* [THE RECORDS]
▶
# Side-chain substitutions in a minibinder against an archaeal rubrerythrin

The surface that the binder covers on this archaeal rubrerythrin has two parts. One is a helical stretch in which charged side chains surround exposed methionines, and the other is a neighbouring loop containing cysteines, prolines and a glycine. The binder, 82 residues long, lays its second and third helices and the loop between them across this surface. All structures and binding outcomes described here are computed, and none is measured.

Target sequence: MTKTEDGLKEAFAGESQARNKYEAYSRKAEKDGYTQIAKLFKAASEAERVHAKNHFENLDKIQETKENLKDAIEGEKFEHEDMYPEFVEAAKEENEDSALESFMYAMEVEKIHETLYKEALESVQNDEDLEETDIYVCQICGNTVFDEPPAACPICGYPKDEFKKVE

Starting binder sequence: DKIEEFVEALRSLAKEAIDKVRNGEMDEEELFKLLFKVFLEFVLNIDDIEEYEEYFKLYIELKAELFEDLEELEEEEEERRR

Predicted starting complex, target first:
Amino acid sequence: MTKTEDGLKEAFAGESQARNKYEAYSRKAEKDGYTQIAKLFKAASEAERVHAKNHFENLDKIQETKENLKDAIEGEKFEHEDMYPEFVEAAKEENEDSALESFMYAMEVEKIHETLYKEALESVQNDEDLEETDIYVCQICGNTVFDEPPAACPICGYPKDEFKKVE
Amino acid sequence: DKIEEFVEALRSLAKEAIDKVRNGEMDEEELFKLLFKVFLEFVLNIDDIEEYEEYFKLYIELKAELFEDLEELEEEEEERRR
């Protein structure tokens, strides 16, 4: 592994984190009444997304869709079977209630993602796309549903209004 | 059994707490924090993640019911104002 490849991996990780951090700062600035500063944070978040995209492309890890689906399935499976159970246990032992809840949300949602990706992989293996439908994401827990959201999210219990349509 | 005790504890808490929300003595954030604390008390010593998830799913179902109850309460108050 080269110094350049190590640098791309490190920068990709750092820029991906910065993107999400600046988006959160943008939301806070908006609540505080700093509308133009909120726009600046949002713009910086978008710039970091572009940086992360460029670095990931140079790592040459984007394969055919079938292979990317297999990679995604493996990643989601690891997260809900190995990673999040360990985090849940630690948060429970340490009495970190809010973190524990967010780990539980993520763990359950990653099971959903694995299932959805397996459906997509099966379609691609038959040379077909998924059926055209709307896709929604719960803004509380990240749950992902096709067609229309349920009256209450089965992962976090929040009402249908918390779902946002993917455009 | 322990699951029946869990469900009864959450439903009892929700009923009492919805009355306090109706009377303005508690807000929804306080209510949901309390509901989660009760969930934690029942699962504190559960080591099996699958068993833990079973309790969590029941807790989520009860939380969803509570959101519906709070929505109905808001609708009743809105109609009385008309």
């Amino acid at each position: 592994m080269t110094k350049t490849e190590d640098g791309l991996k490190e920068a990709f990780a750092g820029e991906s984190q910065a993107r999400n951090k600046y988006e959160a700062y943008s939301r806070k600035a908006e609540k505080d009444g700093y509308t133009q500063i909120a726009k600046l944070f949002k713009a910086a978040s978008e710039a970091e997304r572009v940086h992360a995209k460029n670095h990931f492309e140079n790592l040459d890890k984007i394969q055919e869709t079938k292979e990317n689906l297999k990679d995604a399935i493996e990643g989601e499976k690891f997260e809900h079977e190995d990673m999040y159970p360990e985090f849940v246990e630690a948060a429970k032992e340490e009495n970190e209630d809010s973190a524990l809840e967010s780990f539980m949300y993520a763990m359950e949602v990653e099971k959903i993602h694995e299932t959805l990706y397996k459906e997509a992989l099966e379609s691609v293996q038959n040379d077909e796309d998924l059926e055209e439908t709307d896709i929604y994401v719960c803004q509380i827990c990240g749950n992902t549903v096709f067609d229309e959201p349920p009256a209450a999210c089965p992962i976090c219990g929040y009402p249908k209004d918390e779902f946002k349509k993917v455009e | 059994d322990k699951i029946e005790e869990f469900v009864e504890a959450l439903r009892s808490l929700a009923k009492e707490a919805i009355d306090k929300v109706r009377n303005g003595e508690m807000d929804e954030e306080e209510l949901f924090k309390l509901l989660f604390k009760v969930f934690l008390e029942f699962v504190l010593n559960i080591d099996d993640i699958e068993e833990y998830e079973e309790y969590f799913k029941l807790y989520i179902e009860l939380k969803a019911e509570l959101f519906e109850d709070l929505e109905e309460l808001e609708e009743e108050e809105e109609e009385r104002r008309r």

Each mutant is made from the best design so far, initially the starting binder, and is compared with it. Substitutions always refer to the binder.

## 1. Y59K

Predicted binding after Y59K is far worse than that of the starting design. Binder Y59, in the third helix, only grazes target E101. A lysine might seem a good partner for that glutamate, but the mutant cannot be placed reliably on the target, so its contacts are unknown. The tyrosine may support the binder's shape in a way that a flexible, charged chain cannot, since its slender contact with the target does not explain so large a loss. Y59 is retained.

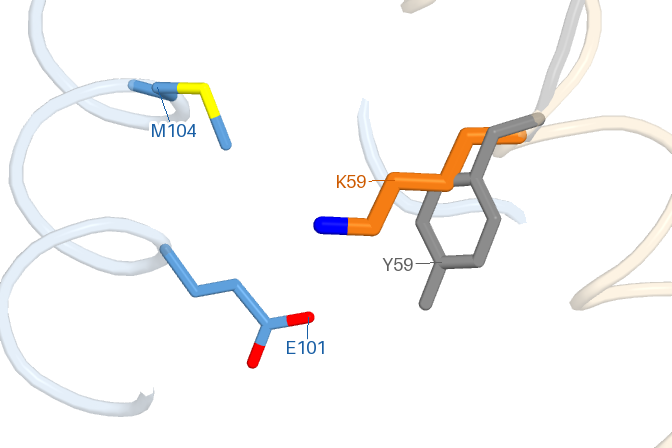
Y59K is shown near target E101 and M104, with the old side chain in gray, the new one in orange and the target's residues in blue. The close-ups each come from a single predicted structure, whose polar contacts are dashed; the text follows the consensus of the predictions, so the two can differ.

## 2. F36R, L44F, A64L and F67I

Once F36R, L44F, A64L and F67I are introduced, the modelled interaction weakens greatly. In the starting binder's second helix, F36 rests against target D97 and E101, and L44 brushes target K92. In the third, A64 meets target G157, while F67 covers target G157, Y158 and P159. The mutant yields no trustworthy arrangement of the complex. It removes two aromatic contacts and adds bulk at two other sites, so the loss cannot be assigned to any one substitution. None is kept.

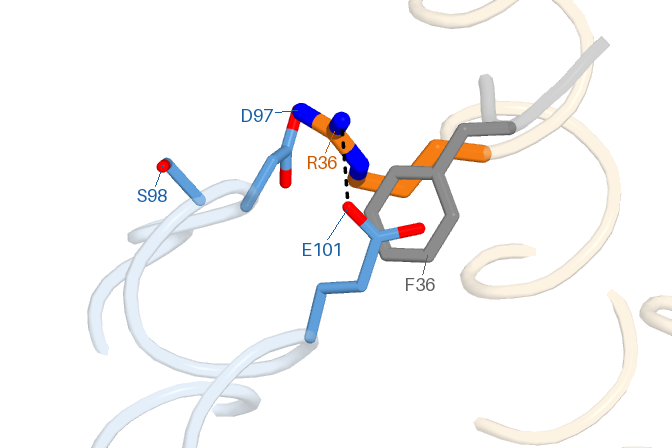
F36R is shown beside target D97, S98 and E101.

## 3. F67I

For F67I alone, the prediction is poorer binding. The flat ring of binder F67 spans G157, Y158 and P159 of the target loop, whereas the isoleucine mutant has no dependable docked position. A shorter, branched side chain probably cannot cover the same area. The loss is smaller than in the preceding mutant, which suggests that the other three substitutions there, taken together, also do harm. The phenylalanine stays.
◀
* [INSTRUCTIONS FOR THE TASK] In the listing above, find the lines holding the word "charged" and copy them.

* [ANSWER TO THIS PROBLEM]
The surface that the binder covers on this archaeal rubrerythrin has two parts. One is a helical stretch in which charged side chains surround exposed methionines, and the other is a neighbouring loop containing cysteines, prolines and a glycine. The binder, 82 residues long, lays its second and third helices and the loop between them across this surface. All structures and binding outcomes described here are computed, and none is measured.
Predicted binding after Y59K is far worse than that of the starting design. Binder Y59, in the third helix, only grazes target E101. A lysine might seem a good partner for that glutamate, but the mutant cannot be placed reliably on the target, so its contacts are unknown. The tyrosine may support the binder's shape in a way that a flexible, charged chain cannot, since its slender contact with the target does not explain so large a loss. Y59 is retained.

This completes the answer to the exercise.